There has also been a sharp rise in reports of “financial sextortion”, with children blackmailed over sexual imagery that abusers have tricked them into providing – often with tragic results, with a spate of suicides across the world.
This abuse can also utilise AI deepfake technology – notoriously used recently to generate false sexual images of the singer Taylor Swift.
Our estimates indicate that just over 3% of children globally experienced sexual extortion in the past year.
Child exploitation exists in every part of the world but, based on intelligence from multiple partners in the field, we estimate that a majority of Interpol member countries lack the training and resources to properly respond to evidence of child sexual abuse material shared with them by organisations like the National Center for Missing and Exploited Children (NCMEC). NCMEC is a body created by US Congress to log and process evidence of child sexual abuse material uploaded around the world and spotted, largely, by tech giants. However, we believe this lack of capacity means that millions of reports alerting law enforcement to abuse material are not even opened.

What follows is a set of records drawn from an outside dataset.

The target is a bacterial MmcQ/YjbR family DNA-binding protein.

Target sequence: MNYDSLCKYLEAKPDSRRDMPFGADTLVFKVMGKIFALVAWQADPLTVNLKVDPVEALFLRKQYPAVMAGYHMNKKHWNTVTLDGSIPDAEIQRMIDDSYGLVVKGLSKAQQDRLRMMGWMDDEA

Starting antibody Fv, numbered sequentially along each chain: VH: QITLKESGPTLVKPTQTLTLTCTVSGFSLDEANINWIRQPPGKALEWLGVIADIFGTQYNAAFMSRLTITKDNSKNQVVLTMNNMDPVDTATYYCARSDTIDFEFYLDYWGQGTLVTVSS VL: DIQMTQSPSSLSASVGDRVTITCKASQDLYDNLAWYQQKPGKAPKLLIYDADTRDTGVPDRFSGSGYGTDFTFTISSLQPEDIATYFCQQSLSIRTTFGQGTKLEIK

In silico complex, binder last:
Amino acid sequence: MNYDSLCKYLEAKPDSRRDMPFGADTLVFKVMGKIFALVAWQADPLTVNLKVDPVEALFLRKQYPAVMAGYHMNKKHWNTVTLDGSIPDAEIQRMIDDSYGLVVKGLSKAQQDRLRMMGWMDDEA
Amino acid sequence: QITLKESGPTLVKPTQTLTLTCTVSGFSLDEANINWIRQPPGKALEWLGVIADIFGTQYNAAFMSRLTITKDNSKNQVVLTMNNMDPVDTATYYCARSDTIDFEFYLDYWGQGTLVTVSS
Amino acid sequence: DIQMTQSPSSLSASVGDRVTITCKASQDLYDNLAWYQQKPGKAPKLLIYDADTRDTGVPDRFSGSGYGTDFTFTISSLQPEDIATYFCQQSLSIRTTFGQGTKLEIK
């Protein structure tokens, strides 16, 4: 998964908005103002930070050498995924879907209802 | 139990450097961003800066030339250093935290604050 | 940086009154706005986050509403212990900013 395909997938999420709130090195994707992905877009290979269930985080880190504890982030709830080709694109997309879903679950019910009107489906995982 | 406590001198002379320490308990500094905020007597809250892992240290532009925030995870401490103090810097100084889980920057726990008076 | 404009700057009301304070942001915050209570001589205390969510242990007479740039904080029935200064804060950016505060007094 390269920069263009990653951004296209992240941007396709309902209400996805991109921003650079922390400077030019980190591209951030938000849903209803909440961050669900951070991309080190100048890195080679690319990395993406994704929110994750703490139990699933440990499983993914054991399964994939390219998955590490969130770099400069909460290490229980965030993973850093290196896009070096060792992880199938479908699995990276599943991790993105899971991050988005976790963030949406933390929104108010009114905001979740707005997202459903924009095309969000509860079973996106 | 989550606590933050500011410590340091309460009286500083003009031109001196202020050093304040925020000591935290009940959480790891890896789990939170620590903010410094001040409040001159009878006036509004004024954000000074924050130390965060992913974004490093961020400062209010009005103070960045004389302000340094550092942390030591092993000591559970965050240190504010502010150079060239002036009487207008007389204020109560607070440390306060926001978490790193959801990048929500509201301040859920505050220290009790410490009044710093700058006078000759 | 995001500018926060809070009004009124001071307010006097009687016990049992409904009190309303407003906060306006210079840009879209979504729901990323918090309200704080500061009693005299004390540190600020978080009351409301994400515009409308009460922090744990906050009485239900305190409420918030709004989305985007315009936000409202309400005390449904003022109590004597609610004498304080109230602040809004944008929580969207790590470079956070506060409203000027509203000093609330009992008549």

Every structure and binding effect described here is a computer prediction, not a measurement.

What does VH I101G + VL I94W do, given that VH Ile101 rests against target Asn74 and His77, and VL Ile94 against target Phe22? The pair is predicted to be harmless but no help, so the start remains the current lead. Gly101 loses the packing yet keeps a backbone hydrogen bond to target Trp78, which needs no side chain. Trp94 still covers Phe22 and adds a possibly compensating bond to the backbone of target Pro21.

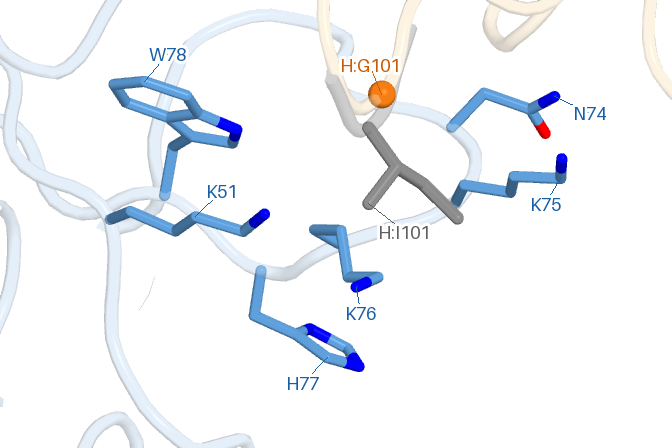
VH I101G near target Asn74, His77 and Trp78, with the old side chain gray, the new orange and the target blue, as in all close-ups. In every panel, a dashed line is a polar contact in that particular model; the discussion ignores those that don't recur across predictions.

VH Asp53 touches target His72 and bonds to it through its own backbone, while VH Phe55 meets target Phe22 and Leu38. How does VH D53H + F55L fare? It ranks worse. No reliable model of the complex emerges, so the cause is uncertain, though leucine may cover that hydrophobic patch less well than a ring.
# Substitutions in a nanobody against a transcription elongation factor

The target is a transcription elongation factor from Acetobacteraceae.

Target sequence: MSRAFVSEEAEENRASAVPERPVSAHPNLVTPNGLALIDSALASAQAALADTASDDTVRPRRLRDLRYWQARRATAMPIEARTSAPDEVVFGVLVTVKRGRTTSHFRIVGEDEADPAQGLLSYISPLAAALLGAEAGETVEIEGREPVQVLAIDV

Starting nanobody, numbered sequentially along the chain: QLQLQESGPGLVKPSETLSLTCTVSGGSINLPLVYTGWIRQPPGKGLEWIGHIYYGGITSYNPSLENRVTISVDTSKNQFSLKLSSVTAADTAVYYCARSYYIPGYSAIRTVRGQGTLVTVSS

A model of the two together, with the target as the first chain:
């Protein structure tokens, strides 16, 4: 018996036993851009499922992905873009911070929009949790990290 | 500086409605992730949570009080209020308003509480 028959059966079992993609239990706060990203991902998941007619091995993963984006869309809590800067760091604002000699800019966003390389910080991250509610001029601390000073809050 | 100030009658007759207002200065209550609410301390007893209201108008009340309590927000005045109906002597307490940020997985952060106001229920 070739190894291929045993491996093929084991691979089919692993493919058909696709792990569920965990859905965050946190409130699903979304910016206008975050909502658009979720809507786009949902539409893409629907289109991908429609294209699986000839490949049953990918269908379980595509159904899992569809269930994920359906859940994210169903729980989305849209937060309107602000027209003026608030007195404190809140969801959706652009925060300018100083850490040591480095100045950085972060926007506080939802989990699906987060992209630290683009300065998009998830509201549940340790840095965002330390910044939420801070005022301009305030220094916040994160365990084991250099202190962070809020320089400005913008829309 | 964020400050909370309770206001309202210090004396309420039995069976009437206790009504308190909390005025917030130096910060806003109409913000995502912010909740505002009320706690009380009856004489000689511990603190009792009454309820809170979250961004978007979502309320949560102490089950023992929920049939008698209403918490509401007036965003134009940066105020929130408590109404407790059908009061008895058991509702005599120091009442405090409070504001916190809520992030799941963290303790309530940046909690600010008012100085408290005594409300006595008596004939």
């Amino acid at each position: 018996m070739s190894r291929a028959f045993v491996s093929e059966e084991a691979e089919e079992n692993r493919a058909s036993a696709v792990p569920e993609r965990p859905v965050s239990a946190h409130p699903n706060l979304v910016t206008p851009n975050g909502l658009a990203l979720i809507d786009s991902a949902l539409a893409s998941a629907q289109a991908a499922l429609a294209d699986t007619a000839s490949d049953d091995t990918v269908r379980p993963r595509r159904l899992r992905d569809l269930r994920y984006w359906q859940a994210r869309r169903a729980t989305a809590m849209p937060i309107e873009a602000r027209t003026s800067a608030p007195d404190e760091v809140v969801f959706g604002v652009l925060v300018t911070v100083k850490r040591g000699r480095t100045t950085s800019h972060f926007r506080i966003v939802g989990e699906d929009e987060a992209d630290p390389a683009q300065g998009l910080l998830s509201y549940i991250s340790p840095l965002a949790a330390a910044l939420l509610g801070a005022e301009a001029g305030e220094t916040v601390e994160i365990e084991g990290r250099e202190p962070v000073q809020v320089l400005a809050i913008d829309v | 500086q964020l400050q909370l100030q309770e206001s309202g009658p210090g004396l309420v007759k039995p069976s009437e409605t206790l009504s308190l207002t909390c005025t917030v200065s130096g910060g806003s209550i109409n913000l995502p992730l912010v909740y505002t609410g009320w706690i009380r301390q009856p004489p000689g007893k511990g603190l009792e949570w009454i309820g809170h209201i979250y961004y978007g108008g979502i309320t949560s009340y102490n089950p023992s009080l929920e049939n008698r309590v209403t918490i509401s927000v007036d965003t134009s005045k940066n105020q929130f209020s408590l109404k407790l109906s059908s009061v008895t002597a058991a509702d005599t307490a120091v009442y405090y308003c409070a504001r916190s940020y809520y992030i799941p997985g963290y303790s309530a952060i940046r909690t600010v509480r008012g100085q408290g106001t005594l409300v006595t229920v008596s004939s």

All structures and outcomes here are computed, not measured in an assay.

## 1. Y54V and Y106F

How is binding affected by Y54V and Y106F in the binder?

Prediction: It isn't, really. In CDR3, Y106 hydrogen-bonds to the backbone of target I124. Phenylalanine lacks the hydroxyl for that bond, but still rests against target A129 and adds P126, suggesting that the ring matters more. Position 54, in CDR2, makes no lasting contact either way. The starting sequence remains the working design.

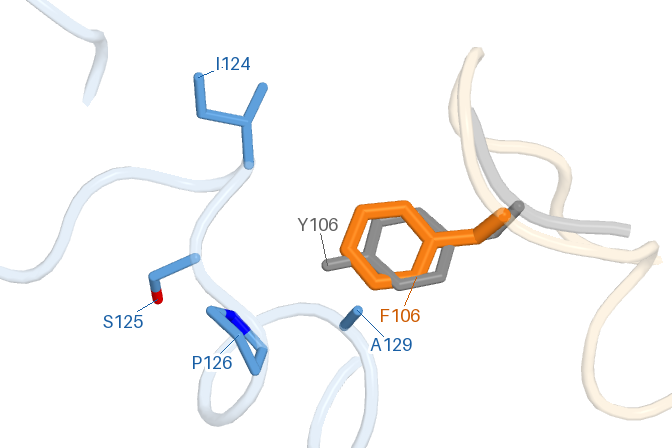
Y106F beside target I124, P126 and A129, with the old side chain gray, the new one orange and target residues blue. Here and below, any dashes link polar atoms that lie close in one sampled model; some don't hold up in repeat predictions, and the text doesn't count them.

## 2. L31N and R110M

Using image and video comparison software – essentially photo ID work that instantly recognises the digital fingerprint of images – investigators can quickly compare images they have uncovered with images contained in the database. The software can instantly make connections between victims, abusers and places.
But despite these data strides, there are concerns about the inability of law enforcement to keep pace with a problem too large for officers to arrest their way out of.
Of course, it is also easy to appreciate the concerns some people have on civil liberties grounds which have limited the use of such technology across Europe. In the wrong hands, what might such technology mean for a political dissident in hiding for instance?
And so, it may seem to some that we have reached a Kafkaesque point where the right to privacy of abusers risks trumping the privacy and safety rights of the children they are abusing.